31-letni Wayne Rooney odszedł z Man Utd jako rekordzista klubu pod względem strzelonych bramek. Łącznie zdobył ich 253. Stał się legendą klubu, ale jego decyzja o odejściu nie była wielką niespodzianką, zanosiło się na to od jakiegoś czasu.
– Widziałem, że nie będę kluczową postacią u Mourinho, podjąłem więc decyzję, że pora odejść. Dla United Romelu Lukaku jest doskonałym napastnikiem. Jest silny, szybki i strzela gole, dlatego z pewnością wniesie dużo dobrego do drużyny.
Rooney wrócił do Evertonu, w którym rozpoczął piłkarską karierę mając 10 lat. W dorosłej piłce spędził w nim dwa sezony, zanim na trzynaście lat nie trafił do United. Teraz ponownie reprezentuje barwy The Toffees.
– Teraz znowu gram, cieszę się piłką. Ponownie cieszy mnie każde wyjście na boisko.
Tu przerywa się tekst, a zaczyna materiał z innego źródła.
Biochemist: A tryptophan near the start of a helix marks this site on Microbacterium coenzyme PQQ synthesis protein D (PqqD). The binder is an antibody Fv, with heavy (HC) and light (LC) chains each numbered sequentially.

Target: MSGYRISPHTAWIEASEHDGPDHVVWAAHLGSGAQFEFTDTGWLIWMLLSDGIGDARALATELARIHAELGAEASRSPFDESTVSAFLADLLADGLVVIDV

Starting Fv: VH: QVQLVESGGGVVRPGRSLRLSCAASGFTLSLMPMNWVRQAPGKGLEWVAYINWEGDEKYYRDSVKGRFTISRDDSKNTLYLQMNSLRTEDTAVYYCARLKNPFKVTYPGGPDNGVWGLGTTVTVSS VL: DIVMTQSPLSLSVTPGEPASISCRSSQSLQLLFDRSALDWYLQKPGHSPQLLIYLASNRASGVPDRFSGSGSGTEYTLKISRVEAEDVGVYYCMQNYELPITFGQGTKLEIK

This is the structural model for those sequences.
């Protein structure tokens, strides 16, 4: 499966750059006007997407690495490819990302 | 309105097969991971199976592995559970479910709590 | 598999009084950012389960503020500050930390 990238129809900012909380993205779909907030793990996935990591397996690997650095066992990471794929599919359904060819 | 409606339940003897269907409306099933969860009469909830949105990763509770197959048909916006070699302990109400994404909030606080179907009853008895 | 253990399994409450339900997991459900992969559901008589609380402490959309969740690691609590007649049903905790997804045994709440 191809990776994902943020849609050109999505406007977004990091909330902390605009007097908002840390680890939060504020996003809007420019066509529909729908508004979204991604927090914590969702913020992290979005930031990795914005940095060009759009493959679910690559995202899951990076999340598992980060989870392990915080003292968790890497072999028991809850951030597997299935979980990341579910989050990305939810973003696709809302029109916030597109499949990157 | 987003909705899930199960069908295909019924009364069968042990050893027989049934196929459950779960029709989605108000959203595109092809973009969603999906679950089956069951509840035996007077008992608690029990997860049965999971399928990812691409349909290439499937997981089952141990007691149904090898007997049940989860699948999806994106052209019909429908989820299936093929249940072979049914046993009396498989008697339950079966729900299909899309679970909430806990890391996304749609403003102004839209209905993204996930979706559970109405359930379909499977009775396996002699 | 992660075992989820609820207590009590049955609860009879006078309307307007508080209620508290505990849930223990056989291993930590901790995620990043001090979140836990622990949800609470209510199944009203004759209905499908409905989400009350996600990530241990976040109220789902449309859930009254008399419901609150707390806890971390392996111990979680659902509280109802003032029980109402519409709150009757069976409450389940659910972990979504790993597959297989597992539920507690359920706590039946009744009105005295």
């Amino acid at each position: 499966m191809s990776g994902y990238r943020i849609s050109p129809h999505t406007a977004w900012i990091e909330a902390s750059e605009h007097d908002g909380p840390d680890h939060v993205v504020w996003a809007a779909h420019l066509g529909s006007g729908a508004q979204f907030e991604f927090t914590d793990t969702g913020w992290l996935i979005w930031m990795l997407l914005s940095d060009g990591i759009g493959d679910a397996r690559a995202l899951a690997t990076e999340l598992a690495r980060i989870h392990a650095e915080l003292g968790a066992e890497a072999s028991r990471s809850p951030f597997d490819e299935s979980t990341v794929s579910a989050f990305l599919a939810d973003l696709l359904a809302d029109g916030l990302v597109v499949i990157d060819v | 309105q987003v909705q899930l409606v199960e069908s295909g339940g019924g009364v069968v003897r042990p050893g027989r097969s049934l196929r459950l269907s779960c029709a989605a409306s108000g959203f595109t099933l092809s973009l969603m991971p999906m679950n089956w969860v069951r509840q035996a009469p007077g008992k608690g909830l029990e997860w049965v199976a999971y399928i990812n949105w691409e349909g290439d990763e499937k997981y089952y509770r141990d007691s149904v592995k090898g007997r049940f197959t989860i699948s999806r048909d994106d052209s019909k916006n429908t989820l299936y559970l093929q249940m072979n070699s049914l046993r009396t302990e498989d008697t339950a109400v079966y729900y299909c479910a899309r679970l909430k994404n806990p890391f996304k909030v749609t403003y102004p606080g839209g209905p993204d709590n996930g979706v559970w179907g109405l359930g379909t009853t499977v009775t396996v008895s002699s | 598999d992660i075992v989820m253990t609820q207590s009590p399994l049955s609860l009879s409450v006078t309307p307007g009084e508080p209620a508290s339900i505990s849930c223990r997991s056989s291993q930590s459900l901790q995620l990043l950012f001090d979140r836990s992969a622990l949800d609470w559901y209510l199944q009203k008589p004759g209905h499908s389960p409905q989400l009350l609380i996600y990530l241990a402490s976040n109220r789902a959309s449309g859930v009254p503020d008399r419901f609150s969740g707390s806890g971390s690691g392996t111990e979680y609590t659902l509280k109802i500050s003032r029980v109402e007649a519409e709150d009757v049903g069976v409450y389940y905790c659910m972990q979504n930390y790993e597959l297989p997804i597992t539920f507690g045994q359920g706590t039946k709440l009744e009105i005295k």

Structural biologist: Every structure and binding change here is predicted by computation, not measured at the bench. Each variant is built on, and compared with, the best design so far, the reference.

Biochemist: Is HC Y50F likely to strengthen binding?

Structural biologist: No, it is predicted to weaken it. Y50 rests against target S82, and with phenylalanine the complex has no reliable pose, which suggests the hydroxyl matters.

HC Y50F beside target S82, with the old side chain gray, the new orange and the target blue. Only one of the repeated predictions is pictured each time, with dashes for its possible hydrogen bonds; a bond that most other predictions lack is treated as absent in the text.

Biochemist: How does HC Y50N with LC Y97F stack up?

Jestem piłkarzem, który zawsze wierzył w siebie. Pamiętam, gdy miałem 16 lat i trafiłem do dorosłej drużyny Evertonu. Pamiętam, że mając 16 lat wiedziałem, że jestem najlepszym piłkarzem w zespole.
A co Rooney ma do powiedzenia o Jose Mourinho, który nie widział dla niego miejsca w drużynie, oraz innych trenerach, którzy ostatnio prowadzili Manchester United?
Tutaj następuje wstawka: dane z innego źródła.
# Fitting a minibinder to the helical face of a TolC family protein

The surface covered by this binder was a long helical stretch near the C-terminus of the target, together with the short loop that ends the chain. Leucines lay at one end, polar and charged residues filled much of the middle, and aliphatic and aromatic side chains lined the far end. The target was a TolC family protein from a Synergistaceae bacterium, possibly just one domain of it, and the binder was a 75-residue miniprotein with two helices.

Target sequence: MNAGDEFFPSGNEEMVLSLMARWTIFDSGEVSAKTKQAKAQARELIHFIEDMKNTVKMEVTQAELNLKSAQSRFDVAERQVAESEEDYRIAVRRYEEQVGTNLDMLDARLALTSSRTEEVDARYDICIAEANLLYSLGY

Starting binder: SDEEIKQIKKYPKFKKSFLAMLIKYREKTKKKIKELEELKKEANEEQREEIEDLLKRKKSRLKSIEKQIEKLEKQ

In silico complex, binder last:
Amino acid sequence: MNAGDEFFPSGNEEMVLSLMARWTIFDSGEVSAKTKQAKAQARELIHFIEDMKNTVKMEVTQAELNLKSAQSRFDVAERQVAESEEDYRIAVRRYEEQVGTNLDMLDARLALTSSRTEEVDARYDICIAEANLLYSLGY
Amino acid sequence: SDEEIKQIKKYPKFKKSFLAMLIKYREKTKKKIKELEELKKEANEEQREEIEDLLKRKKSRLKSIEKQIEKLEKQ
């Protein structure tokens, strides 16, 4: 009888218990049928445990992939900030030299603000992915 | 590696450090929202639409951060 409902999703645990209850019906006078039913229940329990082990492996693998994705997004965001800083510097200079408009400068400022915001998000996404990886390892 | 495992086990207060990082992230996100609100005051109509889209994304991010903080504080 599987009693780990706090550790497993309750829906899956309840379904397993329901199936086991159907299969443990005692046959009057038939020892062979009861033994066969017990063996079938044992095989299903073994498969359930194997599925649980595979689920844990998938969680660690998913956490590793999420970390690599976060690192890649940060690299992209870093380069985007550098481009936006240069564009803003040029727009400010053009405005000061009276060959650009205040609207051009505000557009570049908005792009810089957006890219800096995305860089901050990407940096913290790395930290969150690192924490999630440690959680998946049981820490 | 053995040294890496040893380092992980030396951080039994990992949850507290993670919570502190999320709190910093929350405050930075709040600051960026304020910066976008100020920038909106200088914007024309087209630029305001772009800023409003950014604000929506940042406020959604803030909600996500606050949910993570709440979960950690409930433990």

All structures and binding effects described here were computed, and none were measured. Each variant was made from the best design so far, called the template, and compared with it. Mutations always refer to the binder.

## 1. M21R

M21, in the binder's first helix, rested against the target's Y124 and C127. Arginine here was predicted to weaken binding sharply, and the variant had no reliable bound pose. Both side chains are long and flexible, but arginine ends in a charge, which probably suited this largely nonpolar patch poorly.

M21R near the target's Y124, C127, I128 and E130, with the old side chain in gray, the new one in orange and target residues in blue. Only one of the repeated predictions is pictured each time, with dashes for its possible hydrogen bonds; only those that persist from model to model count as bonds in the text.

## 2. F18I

– Louis Van Gaal spotkał się z dużą krytyką. Wierzę, że gdyby został, drużyna grałaby coraz lepiej. Przywiązywał wagę do najdrobniejszych szczegółów, na boisku i poza nim. Wymagał od nas dawania z siebie wszystkiego każdego dnia. Nagrywaliśmy treningi, a potem siadaliśmy i oglądaliśmy je.
Potem przyszedł Jose i w lidze mieliśmy problemy, brakowało nam konsekwencji. W pucharach szło nam za to dobrze. Widziałem, dokąd Jose zmierza z drużyną i jestem pewien, że osiągną duży sukces.